- Born: November 11, 1975 (age 50) Mahabad, West Azerbaijan, Imperial State of Iran
- Citizenship: United States
- Occupation: Journalist for VOA Persian
- Employer: Voice of America
- Spouse: Sayran Sharafi (divorced)
- Children: 2

= Ali Javanmardi =

Iranian-American journalist (born 1975)

Ali Javanmardi (عەلی جەوانمەردی; علی جوانمردی; born 11 November 1975) is an Iranian-American activist and journalist working for Voice of America.

== Career ==
Ali Javanmardi was initially recognized as a political activist. Javanmardi was stationed at Erbil for some time, where he interviewed several important figures, including Masoud Barzani, Iraqi President Fuad Masum along with other Iraqi figures, and Abdul Baset al-Sayida, the head of the Syrian National Council.

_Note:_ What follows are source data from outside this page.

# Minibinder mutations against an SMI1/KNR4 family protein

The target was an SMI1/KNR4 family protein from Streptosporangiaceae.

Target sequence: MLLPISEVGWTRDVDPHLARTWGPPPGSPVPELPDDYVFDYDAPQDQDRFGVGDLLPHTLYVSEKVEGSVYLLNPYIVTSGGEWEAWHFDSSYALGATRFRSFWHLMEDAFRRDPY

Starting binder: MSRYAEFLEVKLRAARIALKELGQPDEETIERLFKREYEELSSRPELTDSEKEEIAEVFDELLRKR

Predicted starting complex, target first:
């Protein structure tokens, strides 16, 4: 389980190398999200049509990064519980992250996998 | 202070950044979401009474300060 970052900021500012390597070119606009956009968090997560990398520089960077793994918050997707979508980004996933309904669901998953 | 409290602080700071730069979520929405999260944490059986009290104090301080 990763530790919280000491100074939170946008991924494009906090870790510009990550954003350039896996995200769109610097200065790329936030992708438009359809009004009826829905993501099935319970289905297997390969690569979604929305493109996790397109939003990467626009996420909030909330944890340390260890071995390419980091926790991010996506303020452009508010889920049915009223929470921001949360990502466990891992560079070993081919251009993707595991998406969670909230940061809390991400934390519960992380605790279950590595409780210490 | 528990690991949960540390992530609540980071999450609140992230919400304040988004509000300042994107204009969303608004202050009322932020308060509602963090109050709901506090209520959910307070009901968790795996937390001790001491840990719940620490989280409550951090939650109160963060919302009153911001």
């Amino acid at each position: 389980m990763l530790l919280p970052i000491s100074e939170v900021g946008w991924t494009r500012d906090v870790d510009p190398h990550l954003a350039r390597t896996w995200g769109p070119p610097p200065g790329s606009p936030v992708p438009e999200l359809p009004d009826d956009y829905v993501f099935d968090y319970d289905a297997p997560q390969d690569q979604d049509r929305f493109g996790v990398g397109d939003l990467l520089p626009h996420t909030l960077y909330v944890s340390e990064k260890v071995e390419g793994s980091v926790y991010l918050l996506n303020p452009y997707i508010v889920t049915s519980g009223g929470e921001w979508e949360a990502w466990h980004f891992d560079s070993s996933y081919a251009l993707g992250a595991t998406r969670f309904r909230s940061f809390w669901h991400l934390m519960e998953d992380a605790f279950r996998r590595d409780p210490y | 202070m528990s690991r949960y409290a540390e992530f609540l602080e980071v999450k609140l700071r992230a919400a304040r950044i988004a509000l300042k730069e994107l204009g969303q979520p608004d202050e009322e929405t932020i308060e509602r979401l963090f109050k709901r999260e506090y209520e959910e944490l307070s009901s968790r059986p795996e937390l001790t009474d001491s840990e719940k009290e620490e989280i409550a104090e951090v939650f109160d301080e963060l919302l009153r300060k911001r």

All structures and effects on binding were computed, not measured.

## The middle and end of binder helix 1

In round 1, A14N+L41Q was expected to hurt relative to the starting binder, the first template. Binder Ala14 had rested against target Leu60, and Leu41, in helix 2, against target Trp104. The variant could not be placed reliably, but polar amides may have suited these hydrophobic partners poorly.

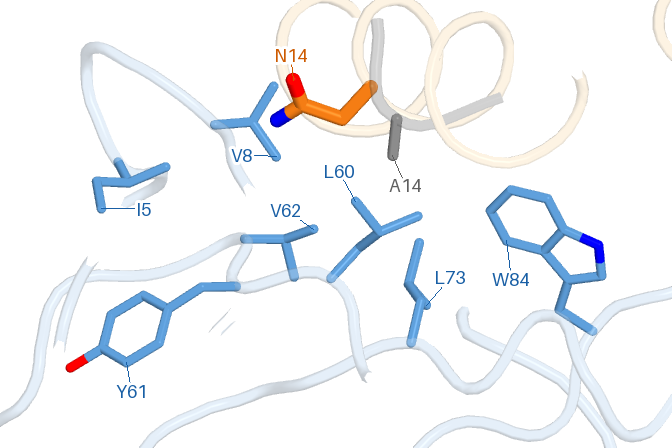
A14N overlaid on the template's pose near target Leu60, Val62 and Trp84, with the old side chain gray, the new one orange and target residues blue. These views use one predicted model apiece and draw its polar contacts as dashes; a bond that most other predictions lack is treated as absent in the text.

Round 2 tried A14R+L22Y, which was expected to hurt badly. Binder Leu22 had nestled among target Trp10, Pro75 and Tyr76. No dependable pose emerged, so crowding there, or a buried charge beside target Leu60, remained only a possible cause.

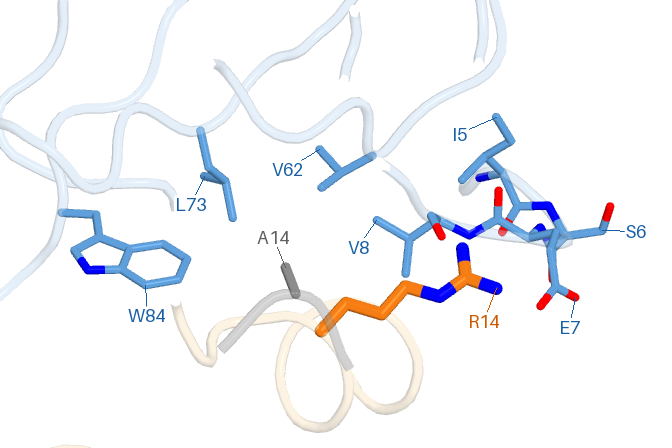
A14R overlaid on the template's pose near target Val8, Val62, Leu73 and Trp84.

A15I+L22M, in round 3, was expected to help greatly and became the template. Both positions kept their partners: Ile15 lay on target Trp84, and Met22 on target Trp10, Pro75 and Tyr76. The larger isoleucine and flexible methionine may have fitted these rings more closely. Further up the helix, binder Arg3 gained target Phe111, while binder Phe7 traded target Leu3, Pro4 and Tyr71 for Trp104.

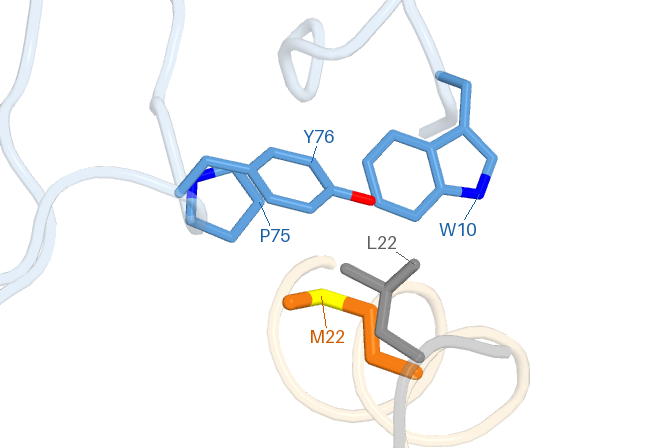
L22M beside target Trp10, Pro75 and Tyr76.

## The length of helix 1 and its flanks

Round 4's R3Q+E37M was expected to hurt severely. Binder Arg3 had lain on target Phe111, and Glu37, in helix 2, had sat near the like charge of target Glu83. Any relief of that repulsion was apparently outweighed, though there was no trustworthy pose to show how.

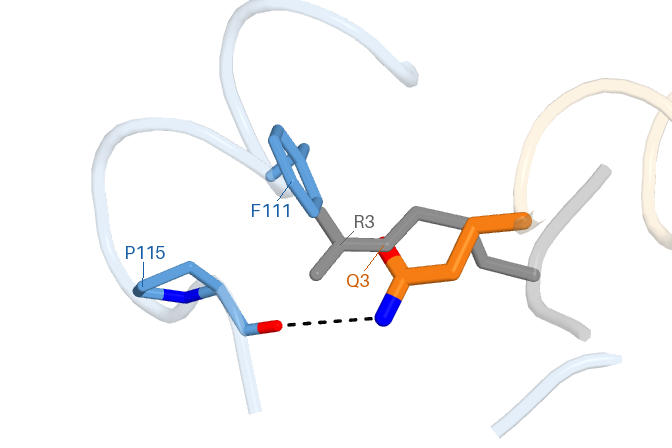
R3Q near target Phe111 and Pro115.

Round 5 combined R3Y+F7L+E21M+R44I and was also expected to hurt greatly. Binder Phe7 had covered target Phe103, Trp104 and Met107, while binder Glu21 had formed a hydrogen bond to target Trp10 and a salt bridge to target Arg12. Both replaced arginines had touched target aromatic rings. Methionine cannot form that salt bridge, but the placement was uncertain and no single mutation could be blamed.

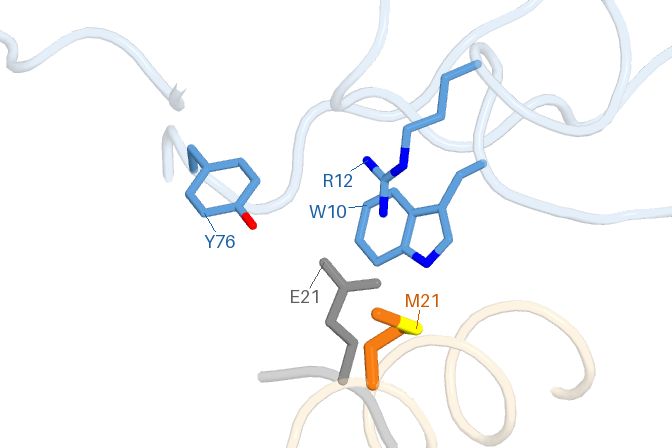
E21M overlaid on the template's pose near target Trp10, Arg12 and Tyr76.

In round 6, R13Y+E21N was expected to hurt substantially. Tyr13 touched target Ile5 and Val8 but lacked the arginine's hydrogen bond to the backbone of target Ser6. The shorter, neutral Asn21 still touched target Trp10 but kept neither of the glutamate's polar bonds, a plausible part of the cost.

During the War on ISIS, Javanmardi reported from Syria, Iraq, and Turkey on the frontlines. He also interviewed Nobel prize winner Nadia Murad and other Yazidi Kurdish girls who were victims of ISIS rape.

During the 2020 Stockholm Democracy Summit, Javanmardi emphasized the importance of fighting against subversion from the Islamic Republic.

Ali Javanmardi regularly broadcasts live shows on Instagram, Facebook, and YouTube.

Javanmardi currently works as the senior advisor for the Persian, Kurdish, and Afghan branches of Voice of America television network.

=== VOA Persian ===
According to a January 2026 report in The Hill and complaints from VOA staff, since Ali Javanmardi took over at Voice of America Persian, it has been accused of systematically censoring Reza Pahlavi, blocking footage of protesters chanting his name, silencing guests who mention him, and omitting his major events and even Trump's positive comments about him, actions that critics call an "unprecedented violation of journalistic ethics" and a betrayal of VOA's mission.

A Washington Post report, citing two VOA Persian employees, reveals heavy censorship under Kari Lake and Ali Javanmardi, including a strict ban on mentioning the best-known dissident of the Islamic Republic and the most recognized opposition figure, Reza Pahlavi, even when reporting on protesters’ chants. Guests and staff who reference him reportedly face reprimands, warnings, or blacklisting, effectively silencing coverage of a leading dissident opposing the Islamic Republic. According to The Hill, on March 6, VOA Persian journalist and prominent Iranian human rights activist Ahmad Batebi claims he was fired days after confronting senior adviser Ali Javanmardi over systematic censorship that blocked coverage of anti-regime protesters in Iran who represent a significant portion of opposition voices, including their support for certain exiled figures, related slogans, and motivations for taking to the streets to topple the Islamic Republic.

=== Threats against family ===
Javanmardi states on his website that he has faced repeated pressure and threats from the Iranian government due to his opposition to the regime. There was an instance where Iranian security forces broke the gravestone of Ali Javanmardi's father, and attacked his mother's house, and burned family photographs.

=== Assassination attempt ===
Javanmardi says on his own website that Iranian Revolutionary Guard Corps Intelligence Chief Hossein Taib placed a 500-million-Rial bounty on Javanmardi, who is an independent journalist and member of the Ava Today media network. Taib commented saying that: “I would like to know where the salt is that has spoiled Ali's reputation and Javanmardi. Where are the ten people who set fire to cars, blocked roads and burned people's houses, which this journalist called Iraqi revolutionaries, hiding today? Why doesn't he dare to speak?”